Lady Chatterly argues that love complements people who are already whole
The first time I saw Cameron Crowe’s film Jerry Maguire, when Tom Cruise utters those famous words “You complete me,” I’ll admit that I (along with most of the female population) swooned. I was young, single, and idealistic. To me, those words described exactly how I thought love should be: finding that special person, who completes you. Who makes you feel “whole.”
A few weeks ago, channel surfing late at night while battling insomnia, I landed on Jerry Maguire and watched it through to the end. It was the first time I’d seen it in years and certainly the first time I’d watched it since getting married. When Tom Cruise uttered those iconic words the second time, I didn’t swoon. Not at all.
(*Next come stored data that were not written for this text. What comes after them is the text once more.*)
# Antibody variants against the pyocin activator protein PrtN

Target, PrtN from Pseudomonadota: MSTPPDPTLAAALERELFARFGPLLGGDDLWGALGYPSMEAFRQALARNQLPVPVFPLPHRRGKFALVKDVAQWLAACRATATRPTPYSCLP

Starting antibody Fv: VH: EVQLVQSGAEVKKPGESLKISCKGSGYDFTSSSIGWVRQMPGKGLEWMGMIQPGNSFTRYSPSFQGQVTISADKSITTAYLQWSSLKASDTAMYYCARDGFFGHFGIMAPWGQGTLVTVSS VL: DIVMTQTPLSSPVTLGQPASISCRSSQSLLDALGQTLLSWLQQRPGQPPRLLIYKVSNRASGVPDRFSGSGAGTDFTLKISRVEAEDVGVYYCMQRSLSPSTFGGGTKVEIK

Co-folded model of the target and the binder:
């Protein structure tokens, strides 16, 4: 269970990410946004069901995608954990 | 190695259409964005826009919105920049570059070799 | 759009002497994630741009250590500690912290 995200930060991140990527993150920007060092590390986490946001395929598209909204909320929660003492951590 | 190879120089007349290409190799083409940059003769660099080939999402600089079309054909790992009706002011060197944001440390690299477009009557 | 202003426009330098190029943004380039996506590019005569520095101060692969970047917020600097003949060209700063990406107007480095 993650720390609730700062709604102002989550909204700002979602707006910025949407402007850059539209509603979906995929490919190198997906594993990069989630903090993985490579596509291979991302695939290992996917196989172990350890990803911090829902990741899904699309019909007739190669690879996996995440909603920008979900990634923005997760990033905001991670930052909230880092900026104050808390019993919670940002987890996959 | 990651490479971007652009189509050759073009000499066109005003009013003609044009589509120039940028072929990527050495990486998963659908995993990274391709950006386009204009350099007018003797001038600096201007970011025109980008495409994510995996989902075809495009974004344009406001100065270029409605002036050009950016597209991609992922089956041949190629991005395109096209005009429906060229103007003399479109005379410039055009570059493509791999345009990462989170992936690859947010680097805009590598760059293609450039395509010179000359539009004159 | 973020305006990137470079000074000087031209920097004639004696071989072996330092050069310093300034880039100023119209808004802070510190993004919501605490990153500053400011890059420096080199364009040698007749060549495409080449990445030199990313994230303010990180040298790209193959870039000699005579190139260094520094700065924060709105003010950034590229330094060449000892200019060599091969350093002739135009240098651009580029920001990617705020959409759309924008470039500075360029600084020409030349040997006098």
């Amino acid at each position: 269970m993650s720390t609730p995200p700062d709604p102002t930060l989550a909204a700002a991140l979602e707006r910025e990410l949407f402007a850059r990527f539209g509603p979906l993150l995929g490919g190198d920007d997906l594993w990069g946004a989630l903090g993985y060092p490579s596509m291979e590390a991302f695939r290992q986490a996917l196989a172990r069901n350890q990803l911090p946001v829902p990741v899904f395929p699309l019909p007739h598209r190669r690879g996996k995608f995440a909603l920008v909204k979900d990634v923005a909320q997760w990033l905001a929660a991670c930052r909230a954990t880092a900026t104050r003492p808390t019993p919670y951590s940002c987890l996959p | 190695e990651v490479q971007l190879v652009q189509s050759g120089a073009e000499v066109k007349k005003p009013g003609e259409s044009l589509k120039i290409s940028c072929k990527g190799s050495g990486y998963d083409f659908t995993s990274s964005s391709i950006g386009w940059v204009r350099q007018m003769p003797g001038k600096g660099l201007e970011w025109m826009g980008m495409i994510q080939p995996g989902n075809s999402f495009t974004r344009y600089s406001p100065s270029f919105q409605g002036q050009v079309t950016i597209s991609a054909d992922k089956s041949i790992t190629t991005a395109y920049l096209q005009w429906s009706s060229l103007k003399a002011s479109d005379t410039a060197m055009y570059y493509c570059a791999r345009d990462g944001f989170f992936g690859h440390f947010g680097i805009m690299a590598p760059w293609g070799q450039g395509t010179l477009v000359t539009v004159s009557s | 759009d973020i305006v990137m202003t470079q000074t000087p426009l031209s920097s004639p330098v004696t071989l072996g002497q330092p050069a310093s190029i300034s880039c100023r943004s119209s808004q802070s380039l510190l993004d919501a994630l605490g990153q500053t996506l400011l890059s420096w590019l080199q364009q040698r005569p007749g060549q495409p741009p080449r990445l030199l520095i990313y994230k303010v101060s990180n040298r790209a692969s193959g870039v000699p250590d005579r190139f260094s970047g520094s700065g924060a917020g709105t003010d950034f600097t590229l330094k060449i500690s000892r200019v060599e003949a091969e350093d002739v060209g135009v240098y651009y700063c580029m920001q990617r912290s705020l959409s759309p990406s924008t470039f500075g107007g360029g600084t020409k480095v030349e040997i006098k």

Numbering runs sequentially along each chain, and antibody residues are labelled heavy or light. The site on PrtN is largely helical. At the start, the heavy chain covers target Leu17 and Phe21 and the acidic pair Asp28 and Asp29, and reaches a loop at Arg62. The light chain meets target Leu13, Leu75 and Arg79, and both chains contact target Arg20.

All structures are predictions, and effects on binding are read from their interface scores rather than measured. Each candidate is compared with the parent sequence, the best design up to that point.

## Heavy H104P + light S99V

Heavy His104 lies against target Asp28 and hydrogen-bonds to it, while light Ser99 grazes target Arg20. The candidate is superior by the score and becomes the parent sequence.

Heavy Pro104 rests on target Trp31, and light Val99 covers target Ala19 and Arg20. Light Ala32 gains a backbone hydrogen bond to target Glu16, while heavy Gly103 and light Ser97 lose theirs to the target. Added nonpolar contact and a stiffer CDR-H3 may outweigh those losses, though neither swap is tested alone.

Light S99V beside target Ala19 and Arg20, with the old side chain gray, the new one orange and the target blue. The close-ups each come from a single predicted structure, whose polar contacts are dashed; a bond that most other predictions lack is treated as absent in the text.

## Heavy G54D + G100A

It’s hard to deny that the expression “You complete me” is poetic and romantic. The stuff romantic comedies are made of. And yet, as I sat reflecting on the film in the quiet early hours of the morning, I realized that I felt very differently about my own relationship. You see, my husband doesn’t complete me. I wasn’t wandering around with a piece of myself missing until he came into my life. Without him, I would still be a “whole” person. We complement but also do not complete one another.
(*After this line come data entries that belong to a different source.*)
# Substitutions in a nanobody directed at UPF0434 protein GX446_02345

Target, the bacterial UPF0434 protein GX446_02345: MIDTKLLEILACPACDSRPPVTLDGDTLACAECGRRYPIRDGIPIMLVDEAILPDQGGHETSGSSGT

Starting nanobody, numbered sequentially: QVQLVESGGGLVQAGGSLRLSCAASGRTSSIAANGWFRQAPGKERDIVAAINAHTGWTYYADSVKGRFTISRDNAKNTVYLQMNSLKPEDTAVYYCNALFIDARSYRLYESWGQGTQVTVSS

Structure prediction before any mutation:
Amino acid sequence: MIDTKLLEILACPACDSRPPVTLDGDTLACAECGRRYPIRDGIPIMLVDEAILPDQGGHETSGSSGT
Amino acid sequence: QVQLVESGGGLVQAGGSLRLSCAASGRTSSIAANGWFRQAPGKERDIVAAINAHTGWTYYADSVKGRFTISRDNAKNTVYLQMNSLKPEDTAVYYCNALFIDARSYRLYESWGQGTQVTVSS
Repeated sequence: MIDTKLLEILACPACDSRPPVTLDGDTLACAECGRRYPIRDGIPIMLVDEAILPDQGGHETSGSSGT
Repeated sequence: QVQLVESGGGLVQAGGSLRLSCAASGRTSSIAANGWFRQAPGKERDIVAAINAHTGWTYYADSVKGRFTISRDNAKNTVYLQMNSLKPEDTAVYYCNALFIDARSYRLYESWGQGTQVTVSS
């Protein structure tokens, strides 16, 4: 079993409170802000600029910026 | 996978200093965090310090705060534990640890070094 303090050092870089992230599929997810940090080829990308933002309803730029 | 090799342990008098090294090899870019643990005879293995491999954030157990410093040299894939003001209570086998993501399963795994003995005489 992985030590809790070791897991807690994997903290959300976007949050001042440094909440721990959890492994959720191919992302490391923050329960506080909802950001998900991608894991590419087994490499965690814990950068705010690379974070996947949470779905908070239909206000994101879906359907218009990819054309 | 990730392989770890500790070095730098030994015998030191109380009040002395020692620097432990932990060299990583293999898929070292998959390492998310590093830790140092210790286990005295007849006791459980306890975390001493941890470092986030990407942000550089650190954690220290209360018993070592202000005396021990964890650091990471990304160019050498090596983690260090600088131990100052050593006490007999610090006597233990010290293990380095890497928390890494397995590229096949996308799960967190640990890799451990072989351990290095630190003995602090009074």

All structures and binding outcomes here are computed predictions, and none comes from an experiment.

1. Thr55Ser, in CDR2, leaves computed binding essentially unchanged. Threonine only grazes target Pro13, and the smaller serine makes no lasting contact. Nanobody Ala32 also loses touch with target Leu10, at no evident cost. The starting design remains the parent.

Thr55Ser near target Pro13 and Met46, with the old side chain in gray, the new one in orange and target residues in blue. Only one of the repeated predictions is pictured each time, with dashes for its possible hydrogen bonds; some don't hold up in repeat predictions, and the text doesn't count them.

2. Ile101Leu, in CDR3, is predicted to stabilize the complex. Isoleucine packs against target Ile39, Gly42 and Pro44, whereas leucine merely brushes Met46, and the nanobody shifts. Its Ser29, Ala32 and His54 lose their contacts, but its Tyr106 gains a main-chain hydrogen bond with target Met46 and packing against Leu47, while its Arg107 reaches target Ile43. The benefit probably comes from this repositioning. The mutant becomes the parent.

The idea of being half of one whole can be traced back to Greek Mythology. In his text Symposium, Plato writes “… humans were originally created with four arms, four legs and a head with two faces. Fearing their power, Zeus split them into two separate beings, condemning them to spend their lives in search of their other halves…” He adds: “Love is simply the name for the desire and pursuit of the whole.”
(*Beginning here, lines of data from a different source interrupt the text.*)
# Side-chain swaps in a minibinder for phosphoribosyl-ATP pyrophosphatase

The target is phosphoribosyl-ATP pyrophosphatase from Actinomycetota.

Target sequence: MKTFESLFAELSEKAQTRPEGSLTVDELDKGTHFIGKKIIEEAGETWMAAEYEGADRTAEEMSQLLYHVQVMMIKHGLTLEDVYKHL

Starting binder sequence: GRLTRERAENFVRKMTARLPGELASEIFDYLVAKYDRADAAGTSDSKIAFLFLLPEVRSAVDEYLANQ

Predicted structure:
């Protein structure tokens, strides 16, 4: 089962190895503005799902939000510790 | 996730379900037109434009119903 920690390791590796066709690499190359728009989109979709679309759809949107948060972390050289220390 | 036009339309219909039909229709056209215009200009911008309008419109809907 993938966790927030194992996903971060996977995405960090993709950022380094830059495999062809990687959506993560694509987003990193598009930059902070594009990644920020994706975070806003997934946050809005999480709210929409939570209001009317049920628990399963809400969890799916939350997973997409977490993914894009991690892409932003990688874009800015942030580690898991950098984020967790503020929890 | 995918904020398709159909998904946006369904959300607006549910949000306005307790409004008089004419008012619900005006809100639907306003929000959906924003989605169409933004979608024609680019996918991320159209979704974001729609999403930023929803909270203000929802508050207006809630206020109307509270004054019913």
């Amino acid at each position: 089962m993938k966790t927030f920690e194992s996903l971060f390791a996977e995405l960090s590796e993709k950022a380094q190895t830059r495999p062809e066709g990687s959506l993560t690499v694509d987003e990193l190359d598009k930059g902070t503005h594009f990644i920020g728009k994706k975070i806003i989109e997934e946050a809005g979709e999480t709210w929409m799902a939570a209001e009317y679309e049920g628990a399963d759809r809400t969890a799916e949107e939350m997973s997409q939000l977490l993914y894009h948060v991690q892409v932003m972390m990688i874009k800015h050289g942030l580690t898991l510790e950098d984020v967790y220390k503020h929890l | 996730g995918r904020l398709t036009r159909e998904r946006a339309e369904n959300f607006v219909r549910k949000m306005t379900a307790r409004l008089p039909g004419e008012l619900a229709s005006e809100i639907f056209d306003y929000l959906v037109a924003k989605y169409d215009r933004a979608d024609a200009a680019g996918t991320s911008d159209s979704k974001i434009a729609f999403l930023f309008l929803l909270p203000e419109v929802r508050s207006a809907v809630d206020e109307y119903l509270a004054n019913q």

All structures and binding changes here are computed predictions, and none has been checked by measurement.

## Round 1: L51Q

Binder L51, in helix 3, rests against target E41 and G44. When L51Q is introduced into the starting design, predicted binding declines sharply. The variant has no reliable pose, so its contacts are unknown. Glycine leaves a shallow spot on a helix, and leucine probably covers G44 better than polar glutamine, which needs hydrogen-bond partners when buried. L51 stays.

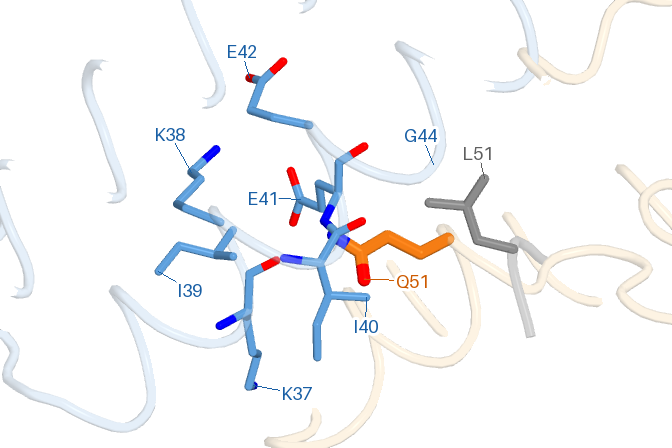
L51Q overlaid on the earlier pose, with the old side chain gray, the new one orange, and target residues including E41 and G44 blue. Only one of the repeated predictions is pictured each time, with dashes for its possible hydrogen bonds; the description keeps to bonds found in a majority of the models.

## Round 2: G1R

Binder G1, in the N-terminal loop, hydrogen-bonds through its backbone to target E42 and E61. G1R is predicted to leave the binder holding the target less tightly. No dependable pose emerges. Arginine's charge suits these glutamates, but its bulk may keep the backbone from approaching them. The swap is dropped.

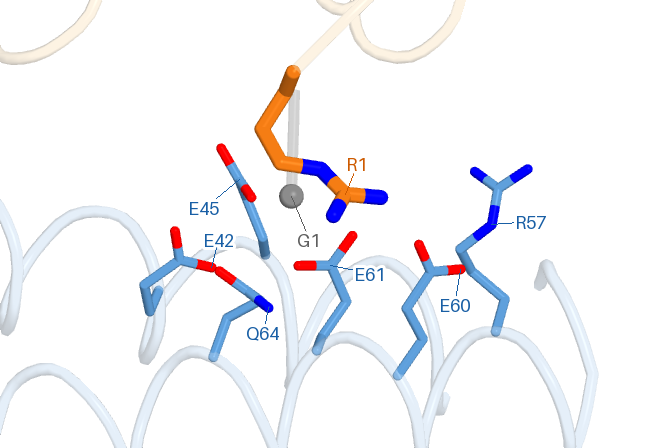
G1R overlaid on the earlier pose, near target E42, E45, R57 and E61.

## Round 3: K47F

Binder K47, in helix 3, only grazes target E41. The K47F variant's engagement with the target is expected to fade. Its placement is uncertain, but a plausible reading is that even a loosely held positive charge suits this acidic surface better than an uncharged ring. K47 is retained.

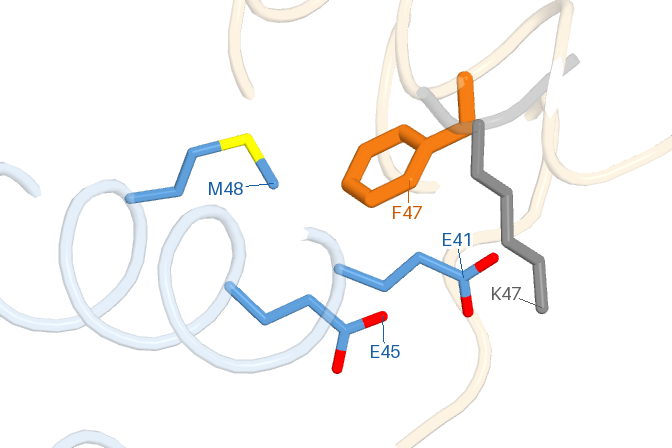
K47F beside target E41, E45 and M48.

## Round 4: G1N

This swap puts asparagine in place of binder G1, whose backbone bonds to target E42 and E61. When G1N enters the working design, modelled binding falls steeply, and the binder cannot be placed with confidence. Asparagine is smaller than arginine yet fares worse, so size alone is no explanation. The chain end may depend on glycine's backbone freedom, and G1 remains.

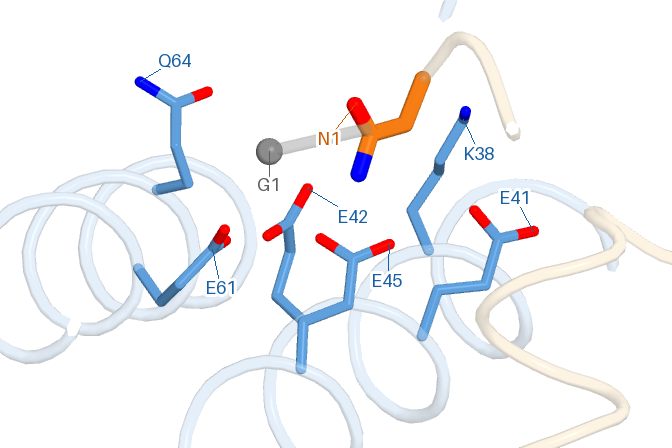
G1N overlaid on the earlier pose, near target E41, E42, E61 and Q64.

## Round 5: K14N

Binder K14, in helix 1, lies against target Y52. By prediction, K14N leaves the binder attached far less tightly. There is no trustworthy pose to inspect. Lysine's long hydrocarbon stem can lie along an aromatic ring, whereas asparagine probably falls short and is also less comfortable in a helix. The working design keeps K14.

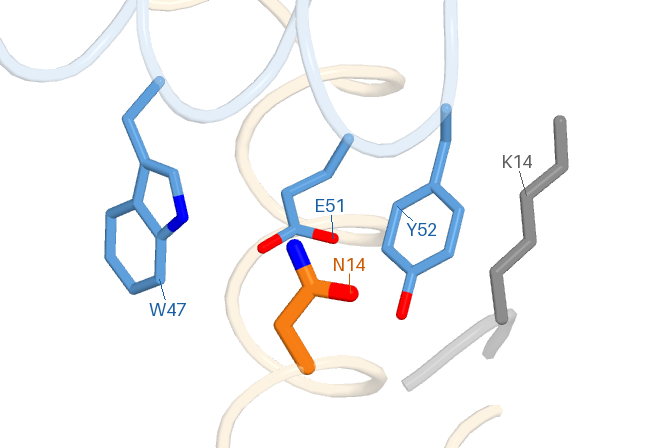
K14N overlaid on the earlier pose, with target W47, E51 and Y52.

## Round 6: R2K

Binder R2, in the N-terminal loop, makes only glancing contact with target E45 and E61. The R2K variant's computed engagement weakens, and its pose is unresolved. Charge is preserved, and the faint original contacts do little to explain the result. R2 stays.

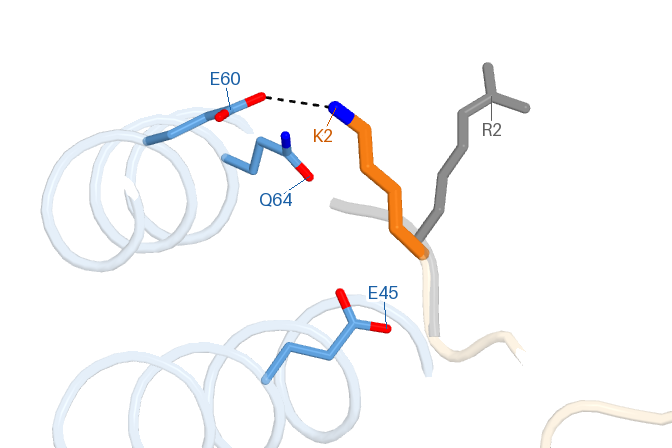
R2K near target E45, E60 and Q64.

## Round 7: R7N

As fiercely romantic as this sounds, truthfully, I don’t think it would be fair to expect my husband to complete me. This concept implies a neediness. A reliance. A dependence. The idea of not being fully formed without the presence, or indeed the existence of another.
And yet this notion of romantic completion isn’t just in films or love songs. I’ve often heard people talking about their partners in a similar manner, about being two halves of a whole. Of finding their missing piece. And yet I wonder if, on reflection, people actually do hold this belief or rather, whether they’ve simply bought into this romantic idealization sold to us by movies such as Jerry Maguire. For while it sounds romantic and lovely in theory, it’s perhaps a little odd, dare I say scary, when you think more realistically about what this actually means. To be completed. To need completing.
My husband and I pride ourselves on our independence. We have our own passions and careers and friends. We are two whole people who enjoyed full and satisfying lives before we met, but for whom life is enriched and fun when we’re in it together. I believe the fact that we both possess a solid sense of self, that we know who we are as individuals and what we value and aspire to outside of our marriage as well as within in, is part of what makes us so strong. So resilient.
I adore my husband. He adores me. Challenges me. Irritates me. Teases me. Supports me. Accompanies me lovingly and expertly as we jointly navigate the pain and joy and messiness of being human. But he doesn’t complete me. And I’m okay with that.
What do you think? Does your partner complete you?